Further, the addition of paragraph (ix) is not needed and inconsistent with the concept of novelty. A design right only protects the novel overall appearance of a product. A design right does not independently protect any constituent visual portions of that overall appearance (see AIPPI Resolution, Requirement for protection of designs, Milan, 2016, para. 6: “a Registered Design should protect the Appearance of a Product, but should not protect separately or independently any constituent visual portions of that Appearance.”- emphasis added).  Thus, whether a constituent element is found in the prior art, and is thus not novel, is irrelevant to whether the overall appearance of the design is novel.  Stated differently, the only operative question is whether the overall appearance of the design is novel, not the novelty of any individual elements.

  • Regarding the grace period (Article 6 of the DLT draft), AIPPI supports a 12-month grace period. Specifically, AIPPI supports a 12-month grace period whereby any public disclosures made during the 12 months immediately prior to the effective filing date of a design right shall not be deemed prior art to the design right provided that the disclosure is either (i) made by, or through, the designer, applicant or owner, or (ii) made by a third person as a consequence of a wrongful or illegitimate act in relation to the designer, applicant or owner (see AIPPI Resolution, Q 278, Industrial Designs and the Role of Prior Art, 2021, para. 6).
  • Article 9 entitled “Publication of the Industrial Design” provides that: “(1) [Maintaining the Industrial Design Unpublished] A Contracting Party shall allow the industrial design to be maintained unpublished for a period fixed by its applicable law, subject to the minimum period prescribed in the Regulations”.
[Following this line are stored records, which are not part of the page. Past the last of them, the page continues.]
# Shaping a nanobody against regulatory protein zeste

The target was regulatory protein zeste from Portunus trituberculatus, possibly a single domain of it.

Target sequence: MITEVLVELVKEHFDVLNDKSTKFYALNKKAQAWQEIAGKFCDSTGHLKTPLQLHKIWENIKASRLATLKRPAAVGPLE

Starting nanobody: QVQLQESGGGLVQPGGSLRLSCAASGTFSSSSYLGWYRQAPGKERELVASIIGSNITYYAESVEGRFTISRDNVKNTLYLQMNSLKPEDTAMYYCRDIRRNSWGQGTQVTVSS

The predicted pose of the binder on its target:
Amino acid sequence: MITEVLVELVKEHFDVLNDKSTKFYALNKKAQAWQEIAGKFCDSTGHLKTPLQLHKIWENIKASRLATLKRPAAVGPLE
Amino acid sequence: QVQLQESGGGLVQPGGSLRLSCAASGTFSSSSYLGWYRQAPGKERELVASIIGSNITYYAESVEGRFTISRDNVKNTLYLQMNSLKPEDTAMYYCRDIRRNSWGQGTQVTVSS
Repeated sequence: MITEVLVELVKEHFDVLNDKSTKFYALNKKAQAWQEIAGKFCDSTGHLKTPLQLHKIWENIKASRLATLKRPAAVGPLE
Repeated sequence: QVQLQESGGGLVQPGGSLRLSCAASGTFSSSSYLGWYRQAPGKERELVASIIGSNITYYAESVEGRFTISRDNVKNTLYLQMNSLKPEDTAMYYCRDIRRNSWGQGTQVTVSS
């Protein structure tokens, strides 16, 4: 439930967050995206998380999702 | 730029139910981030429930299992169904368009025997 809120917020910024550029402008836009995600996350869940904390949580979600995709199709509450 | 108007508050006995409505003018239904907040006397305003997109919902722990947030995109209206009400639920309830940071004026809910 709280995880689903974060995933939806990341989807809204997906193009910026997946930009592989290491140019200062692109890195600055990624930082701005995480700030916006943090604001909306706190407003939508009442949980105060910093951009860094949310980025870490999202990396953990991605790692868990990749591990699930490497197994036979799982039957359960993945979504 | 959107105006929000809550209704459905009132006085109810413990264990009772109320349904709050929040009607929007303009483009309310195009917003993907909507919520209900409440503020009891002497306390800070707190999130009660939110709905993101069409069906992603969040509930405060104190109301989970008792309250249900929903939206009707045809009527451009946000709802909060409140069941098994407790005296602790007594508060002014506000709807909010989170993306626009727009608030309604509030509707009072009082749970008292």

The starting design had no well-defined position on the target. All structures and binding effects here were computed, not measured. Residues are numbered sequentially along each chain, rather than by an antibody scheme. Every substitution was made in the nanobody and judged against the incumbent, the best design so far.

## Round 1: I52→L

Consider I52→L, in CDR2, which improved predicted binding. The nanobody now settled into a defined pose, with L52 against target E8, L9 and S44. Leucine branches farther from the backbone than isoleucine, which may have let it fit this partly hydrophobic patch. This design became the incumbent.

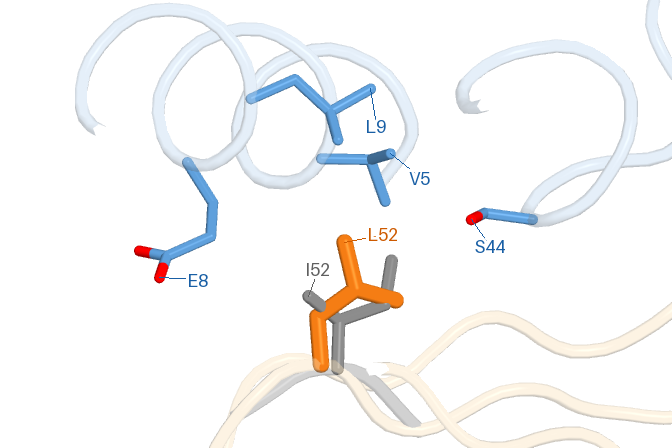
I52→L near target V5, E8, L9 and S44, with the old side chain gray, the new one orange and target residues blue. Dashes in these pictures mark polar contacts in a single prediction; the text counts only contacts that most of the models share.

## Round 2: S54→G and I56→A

AIPPI is supportive of a deferral period of 1 year (see AIPPI Resolution, Q73, Legal and Economic Significance of Design Protection, Paris 1983, para. 3(f): “The deposit can be kept secret for a period which should be short but at least one year”.)  A 1-year deferral period fairly balances the user’s desire to control the first release of a product embodying the industrial design against the public’s legitimate need to know designs for which protection has been claimed. Harmonisation on a deferral period is particularly important as maintaining an industrial design unpublished in one jurisdiction serves no purpose if the design is published in another jurisdiction.